• _EXERCISE_: Reproduce the listing that follows, unchanged and complete.

• _DATA FOR THE TASK_:
....
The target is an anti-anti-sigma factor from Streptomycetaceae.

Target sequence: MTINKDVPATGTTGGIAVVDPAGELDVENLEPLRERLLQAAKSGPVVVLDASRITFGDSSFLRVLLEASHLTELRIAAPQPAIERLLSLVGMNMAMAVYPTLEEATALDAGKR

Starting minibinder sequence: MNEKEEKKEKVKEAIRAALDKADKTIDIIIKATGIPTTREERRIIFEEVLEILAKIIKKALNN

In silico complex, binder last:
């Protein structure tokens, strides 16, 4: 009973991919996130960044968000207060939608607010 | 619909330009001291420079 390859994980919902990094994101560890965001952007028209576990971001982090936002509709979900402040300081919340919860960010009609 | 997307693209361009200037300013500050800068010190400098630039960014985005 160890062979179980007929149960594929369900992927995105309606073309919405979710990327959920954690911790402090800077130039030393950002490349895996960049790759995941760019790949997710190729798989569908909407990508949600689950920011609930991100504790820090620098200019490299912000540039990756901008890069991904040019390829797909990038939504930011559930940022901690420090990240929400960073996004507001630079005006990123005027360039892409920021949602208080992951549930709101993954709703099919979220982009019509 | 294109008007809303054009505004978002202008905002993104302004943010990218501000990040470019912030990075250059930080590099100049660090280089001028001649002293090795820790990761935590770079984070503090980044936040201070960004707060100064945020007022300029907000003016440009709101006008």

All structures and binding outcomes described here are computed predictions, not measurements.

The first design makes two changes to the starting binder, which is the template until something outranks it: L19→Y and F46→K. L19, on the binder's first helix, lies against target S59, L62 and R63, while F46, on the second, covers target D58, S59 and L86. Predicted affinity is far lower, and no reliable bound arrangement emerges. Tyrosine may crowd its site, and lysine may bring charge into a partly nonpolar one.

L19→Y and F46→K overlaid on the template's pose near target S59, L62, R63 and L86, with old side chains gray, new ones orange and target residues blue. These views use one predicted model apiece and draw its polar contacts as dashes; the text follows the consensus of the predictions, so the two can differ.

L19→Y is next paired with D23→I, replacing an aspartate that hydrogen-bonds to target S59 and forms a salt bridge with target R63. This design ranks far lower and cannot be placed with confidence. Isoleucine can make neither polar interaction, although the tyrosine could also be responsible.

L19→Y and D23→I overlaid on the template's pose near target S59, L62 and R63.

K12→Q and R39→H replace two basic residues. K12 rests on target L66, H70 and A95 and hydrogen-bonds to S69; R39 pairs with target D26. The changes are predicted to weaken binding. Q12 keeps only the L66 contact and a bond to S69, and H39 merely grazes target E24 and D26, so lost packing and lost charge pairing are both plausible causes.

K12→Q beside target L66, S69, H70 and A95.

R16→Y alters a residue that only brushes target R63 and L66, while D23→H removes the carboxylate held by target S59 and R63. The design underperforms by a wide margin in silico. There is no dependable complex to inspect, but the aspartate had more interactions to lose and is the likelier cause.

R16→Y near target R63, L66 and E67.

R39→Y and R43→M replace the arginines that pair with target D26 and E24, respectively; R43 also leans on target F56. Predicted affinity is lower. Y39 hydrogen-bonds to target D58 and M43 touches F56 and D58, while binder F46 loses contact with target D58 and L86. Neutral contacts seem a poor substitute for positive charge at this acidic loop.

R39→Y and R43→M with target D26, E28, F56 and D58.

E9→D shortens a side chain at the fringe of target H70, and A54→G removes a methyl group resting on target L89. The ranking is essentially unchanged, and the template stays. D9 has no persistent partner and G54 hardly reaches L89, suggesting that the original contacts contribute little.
....
• _REPLY_:
The target is an anti-anti-sigma factor from Streptomycetaceae.

Target sequence: MTINKDVPATGTTGGIAVVDPAGELDVENLEPLRERLLQAAKSGPVVVLDASRITFGDSSFLRVLLEASHLTELRIAAPQPAIERLLSLVGMNMAMAVYPTLEEATALDAGKR

Starting minibinder sequence: MNEKEEKKEKVKEAIRAALDKADKTIDIIIKATGIPTTREERRIIFEEVLEILAKIIKKALNN

In silico complex, binder last:
């Protein structure tokens, strides 16, 4: 009973991919996130960044968000207060939608607010 | 619909330009001291420079 390859994980919902990094994101560890965001952007028209576990971001982090936002509709979900402040300081919340919860960010009609 | 997307693209361009200037300013500050800068010190400098630039960014985005 160890062979179980007929149960594929369900992927995105309606073309919405979710990327959920954690911790402090800077130039030393950002490349895996960049790759995941760019790949997710190729798989569908909407990508949600689950920011609930991100504790820090620098200019490299912000540039990756901008890069991904040019390829797909990038939504930011559930940022901690420090990240929400960073996004507001630079005006990123005027360039892409920021949602208080992951549930709101993954709703099919979220982009019509 | 294109008007809303054009505004978002202008905002993104302004943010990218501000990040470019912030990075250059930080590099100049660090280089001028001649002293090795820790990761935590770079984070503090980044936040201070960004707060100064945020007022300029907000003016440009709101006008």

All structures and binding outcomes described here are computed predictions, not measurements.

The first design makes two changes to the starting binder, which is the template until something outranks it: L19→Y and F46→K. L19, on the binder's first helix, lies against target S59, L62 and R63, while F46, on the second, covers target D58, S59 and L86. Predicted affinity is far lower, and no reliable bound arrangement emerges. Tyrosine may crowd its site, and lysine may bring charge into a partly nonpolar one.

L19→Y and F46→K overlaid on the template's pose near target S59, L62, R63 and L86, with old side chains gray, new ones orange and target residues blue. These views use one predicted model apiece and draw its polar contacts as dashes; the text follows the consensus of the predictions, so the two can differ.

L19→Y is next paired with D23→I, replacing an aspartate that hydrogen-bonds to target S59 and forms a salt bridge with target R63. This design ranks far lower and cannot be placed with confidence. Isoleucine can make neither polar interaction, although the tyrosine could also be responsible.

L19→Y and D23→I overlaid on the template's pose near target S59, L62 and R63.

K12→Q and R39→H replace two basic residues. K12 rests on target L66, H70 and A95 and hydrogen-bonds to S69; R39 pairs with target D26. The changes are predicted to weaken binding. Q12 keeps only the L66 contact and a bond to S69, and H39 merely grazes target E24 and D26, so lost packing and lost charge pairing are both plausible causes.

K12→Q beside target L66, S69, H70 and A95.

R16→Y alters a residue that only brushes target R63 and L66, while D23→H removes the carboxylate held by target S59 and R63. The design underperforms by a wide margin in silico. There is no dependable complex to inspect, but the aspartate had more interactions to lose and is the likelier cause.

R16→Y near target R63, L66 and E67.

R39→Y and R43→M replace the arginines that pair with target D26 and E24, respectively; R43 also leans on target F56. Predicted affinity is lower. Y39 hydrogen-bonds to target D58 and M43 touches F56 and D58, while binder F46 loses contact with target D58 and L86. Neutral contacts seem a poor substitute for positive charge at this acidic loop.

R39→Y and R43→M with target D26, E28, F56 and D58.

E9→D shortens a side chain at the fringe of target H70, and A54→G removes a methyl group resting on target L89. The ranking is essentially unchanged, and the template stays. D9 has no persistent partner and G54 hardly reaches L89, suggesting that the original contacts contribute little.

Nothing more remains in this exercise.